Salah Asuhan
- Author: Abdul Muis
- Language: Indonesian
- Genre: Novel
- Publisher: Balai Pustaka
- Publication date: 1928
- Publication place: Indonesia
- Media type: Print (Hardback & Paperback)
- Pages: 273 (39th printing)
- ISBN: 979-407-064-5 (39th printing)
- Preceded by: None
- Followed by: Pertemuan Jodoh

= Salah Asuhan =

1928 novel by Abdul Muis

Salah Asuhan (Indonesian: Wrong Upbringing) is an Indonesian novel by Abdul Muis originally published in 1928 by Balai Pustaka. It is widely considered one of the best examples of early modern Indonesian literature.

== Background ==
Salah Asuhan was written during the colonial period and published by Balai Pustaka, which published books "suitable for native Indonesian reading." In order to be published, books had to avoid themes of rebellion and use formal Malay. As such, Salah Asuhan had to be rewritten with the European characters shown in a positive light after Balai Pustaka refused to publish it.

== Plot ==
The story revolves around the Minangkabau Hanafi and his friend, the half-French half-Minangkabau Corrie du Bussée. Although Hanafi is Minangkabau and a Muslim, he considers European culture to be superior and has many European friends. After graduating from high school in Solok, Hanafi admits his love to Corrie and kisses her. However, Corrie feels ashamed afterwards and eventually flees to Batavia (Jakarta), leaving a letter for Hanafi saying that they can never be together because he is pribumi. Hanafi is then married to his cousin Rapiah, much to his discontent. He begins taking out his anger on his family, especially Rapiah.

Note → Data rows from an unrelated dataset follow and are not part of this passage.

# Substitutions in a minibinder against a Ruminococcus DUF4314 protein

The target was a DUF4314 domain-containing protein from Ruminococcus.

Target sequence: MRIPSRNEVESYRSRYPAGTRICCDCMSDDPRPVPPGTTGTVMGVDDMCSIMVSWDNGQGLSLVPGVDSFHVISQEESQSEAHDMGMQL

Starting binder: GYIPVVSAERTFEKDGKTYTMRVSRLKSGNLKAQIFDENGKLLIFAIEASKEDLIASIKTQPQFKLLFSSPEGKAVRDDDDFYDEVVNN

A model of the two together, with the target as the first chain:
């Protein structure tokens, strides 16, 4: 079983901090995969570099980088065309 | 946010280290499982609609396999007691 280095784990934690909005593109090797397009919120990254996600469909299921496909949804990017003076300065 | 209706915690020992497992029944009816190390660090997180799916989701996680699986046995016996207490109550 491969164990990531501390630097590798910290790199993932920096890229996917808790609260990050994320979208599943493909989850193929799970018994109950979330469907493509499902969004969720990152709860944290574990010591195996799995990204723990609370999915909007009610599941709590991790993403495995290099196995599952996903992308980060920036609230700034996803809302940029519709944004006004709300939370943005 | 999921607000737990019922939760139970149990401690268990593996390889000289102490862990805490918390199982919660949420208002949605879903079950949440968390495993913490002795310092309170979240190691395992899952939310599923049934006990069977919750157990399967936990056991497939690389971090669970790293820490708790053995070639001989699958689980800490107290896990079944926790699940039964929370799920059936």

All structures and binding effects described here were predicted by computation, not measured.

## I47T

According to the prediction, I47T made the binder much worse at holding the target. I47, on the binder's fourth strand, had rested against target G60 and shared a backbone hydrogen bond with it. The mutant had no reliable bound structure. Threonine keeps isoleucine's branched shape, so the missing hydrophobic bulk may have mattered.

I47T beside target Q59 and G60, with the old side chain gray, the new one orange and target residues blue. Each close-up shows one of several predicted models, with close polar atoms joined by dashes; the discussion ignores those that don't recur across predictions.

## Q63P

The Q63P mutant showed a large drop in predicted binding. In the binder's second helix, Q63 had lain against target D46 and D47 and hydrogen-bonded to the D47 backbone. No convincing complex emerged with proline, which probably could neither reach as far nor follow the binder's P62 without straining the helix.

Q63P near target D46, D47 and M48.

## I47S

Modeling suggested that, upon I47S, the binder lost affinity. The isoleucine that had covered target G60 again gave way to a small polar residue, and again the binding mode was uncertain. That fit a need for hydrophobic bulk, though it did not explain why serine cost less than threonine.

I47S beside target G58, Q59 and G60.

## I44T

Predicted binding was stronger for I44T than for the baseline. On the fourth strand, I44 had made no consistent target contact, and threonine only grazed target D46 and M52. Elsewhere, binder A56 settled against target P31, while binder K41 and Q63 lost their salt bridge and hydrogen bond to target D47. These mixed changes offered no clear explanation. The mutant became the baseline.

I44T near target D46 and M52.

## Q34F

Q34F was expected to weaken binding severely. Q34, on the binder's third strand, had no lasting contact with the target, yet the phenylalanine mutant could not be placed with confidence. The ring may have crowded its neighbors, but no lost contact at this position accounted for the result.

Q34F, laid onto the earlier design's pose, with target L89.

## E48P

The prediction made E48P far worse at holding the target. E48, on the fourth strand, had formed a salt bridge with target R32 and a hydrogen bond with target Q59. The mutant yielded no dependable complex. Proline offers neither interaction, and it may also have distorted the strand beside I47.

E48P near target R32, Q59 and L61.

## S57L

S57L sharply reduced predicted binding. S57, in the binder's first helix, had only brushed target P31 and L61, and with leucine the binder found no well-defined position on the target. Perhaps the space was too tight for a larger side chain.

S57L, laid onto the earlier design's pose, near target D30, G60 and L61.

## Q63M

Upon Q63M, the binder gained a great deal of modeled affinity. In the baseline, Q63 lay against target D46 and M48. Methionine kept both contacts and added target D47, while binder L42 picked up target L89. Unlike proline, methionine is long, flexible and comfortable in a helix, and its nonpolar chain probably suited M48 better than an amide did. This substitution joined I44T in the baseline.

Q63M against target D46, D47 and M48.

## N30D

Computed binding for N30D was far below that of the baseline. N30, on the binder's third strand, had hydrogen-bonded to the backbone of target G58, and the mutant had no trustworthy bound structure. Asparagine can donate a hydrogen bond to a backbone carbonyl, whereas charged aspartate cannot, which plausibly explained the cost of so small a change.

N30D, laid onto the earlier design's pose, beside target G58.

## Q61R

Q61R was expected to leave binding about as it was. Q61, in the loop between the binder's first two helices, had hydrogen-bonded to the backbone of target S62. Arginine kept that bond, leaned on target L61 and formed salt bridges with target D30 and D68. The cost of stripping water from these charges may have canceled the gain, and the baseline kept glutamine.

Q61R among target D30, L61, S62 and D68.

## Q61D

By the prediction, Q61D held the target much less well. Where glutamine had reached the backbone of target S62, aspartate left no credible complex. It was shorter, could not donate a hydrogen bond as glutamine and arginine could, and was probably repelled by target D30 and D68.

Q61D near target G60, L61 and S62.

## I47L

After a few years, Hanafi's European friends have left him because of his treatment of his family, including his and Rapiah's baby son. His temperament becomes worse as a result. One day, he is bitten by a rabid dog. He is sent for treatment in Batavia.

Upon arrival in Batavia, Hanafi meets Corrie again and they fall in love. They eventually marry and move in together. Hanafi finds employment with the Dutch colonial government, receives the same legal status as a European, and adopts the Christian name Chrisye. He does not think of his family in Solok, even though they are worried about him.

Although their married life starts well, eventually Hanafi becomes abusive towards Corrie. Upon hearing that Corrie has befriended a disreputable woman and occasionally meets other men without him knowing, Hanafi loses his temper, accuses Corrie of infidelity and hits her. Corrie runs away from home and eventually starts working at an orphanage in Semarang.

Hanafi's coworkers in Batavia ostracise him after hearing of his treatment of Corrie. After one tells him that he is seen to be acting poorly, Hanafi realizes that he was wrong and goes to Semarang to apologize to Corrie. However, upon arrival he finds her dying of cholera. Corrie forgives him, and dies. Hanafi then collapses from the stress.

After being treated, Hanafi returns to his village to be with his family. Not long after his arrival, he commits suicide by drinking poison and apologizes to his family on his deathbed, embracing his Minangkabau and Muslim heritage. Rapiah states that she will not raise their son to be like the Europeans.

== Themes ==
Salah Asuhan is generally seen as a warning against excessive Westernization. The failure of the marriage between Hanafi and Corrie is presented as being caused by Hanafi's refusal to follow Minangkabau traditions and aspiring to be more than a pribumi. Hanafi's admiration for European culture and lack of understanding of his own causes him to berate and demean his family, while his inability to live up to those ideals ultimately causes his relationship with Corrie to dissolve.

== Reception ==
Salah Asuhan is generally considered one of the most important works in modern Indonesian Literature and is commonly used as reading material in Indonesian literature classes.

Bakri Siregar wrote positively of Salah Asuhan, considering the diction unparalleled in its contemporaries and the characters well fleshed-out.

A. Teeuw considered Salah Asuhan one of the three most important pre-war novels. He wrote that the unprecedented frank depiction of racism and social ostracism was tempered by the simple writing style to the point that it could be enjoyed not only as a piece of literature, but also as a love story.

== In popular culture ==
Salah Asuhan was made into a film of the same name in 1972 by Asrul Sani.